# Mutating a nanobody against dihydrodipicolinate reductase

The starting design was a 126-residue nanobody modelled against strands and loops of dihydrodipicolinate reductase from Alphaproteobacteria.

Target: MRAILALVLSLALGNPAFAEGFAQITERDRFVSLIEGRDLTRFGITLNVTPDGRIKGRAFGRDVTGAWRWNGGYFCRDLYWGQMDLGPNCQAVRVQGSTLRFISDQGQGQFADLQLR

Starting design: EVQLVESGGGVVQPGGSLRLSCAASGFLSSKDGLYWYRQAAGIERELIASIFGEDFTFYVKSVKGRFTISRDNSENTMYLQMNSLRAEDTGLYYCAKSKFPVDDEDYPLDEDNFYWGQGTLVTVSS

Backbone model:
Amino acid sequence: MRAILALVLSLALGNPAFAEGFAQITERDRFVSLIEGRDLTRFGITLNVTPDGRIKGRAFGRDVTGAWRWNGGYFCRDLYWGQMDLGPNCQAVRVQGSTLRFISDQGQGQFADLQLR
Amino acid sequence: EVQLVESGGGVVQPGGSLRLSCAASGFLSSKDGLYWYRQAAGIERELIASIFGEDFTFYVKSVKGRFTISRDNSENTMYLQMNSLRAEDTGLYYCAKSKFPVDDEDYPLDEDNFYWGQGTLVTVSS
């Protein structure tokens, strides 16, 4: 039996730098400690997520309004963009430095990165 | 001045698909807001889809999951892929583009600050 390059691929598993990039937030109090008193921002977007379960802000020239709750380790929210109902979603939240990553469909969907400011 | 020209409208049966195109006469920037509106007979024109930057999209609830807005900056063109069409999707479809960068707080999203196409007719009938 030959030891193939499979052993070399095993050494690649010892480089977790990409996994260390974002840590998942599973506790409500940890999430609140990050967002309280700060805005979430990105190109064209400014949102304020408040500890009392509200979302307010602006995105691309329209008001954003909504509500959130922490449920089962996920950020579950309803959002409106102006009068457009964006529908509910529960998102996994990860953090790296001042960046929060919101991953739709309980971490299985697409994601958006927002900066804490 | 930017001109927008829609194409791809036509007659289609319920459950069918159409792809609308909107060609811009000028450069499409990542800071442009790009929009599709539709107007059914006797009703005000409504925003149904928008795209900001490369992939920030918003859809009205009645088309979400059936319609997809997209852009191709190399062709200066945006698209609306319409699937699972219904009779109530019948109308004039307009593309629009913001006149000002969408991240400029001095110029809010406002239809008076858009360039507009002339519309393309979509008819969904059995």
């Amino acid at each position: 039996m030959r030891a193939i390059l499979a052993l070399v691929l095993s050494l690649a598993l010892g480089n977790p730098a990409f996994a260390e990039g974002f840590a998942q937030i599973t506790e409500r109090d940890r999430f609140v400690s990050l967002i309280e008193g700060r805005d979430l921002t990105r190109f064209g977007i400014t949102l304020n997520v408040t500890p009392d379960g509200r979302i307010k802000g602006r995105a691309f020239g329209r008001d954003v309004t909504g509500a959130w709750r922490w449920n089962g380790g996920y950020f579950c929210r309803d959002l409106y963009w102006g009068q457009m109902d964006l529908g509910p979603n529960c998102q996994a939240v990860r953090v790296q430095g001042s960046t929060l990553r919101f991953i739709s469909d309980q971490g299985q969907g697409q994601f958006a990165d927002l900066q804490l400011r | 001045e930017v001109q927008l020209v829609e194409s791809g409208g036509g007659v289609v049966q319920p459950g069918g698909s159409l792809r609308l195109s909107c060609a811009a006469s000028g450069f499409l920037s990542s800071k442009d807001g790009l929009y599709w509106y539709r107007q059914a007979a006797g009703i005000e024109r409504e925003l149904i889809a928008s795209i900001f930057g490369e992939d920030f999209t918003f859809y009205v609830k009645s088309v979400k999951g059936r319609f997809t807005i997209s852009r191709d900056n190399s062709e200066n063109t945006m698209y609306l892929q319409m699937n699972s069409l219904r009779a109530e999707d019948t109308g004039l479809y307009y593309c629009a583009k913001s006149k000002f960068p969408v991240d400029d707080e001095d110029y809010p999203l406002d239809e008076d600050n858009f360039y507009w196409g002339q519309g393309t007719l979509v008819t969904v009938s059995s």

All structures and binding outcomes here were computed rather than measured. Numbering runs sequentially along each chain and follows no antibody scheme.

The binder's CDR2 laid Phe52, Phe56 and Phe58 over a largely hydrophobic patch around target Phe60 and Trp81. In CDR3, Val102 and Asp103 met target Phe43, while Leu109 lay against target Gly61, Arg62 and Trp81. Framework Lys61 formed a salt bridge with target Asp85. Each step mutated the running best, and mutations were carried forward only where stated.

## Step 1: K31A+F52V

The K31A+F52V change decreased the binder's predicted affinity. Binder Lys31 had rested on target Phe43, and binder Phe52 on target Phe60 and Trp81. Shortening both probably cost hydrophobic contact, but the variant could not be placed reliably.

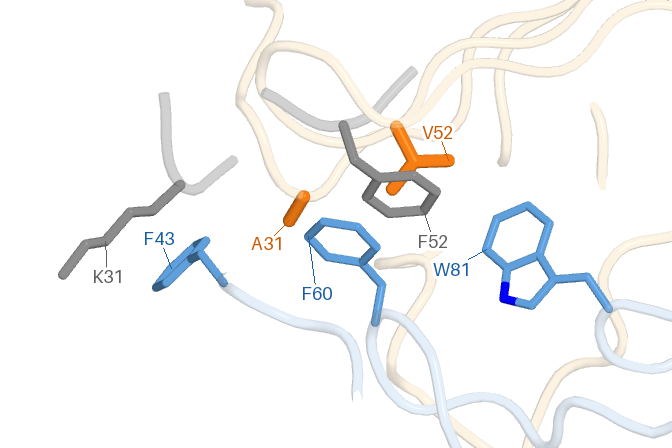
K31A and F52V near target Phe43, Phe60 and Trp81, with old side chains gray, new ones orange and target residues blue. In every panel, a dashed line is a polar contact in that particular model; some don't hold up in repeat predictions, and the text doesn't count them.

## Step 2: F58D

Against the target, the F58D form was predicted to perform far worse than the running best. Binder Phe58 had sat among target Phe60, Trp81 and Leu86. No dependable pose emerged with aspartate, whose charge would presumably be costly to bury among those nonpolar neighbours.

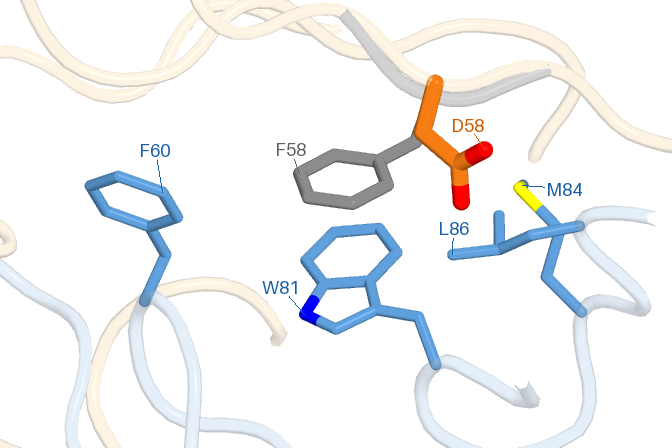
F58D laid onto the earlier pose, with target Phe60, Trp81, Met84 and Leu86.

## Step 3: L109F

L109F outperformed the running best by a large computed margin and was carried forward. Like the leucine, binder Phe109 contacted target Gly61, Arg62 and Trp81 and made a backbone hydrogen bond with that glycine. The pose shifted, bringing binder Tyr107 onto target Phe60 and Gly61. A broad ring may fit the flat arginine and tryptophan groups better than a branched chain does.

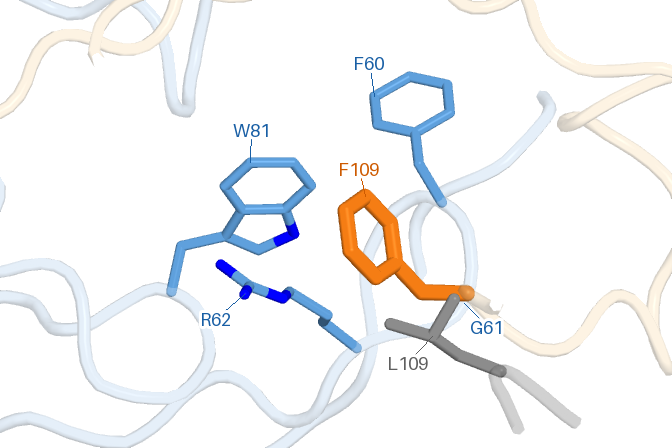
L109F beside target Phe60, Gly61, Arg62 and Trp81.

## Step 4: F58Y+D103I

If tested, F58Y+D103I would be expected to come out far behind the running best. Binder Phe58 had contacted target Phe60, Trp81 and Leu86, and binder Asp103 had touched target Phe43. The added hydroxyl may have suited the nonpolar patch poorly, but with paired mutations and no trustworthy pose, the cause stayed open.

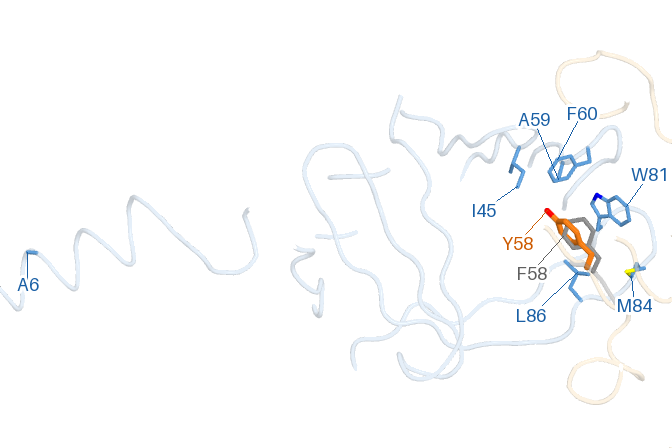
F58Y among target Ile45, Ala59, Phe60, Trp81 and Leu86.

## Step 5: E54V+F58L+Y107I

▶ [TASK PROMPT]
The number of lines in the records that include "among" is what is needed, with no other words.

▶ [REPLY TO THE TASK]
2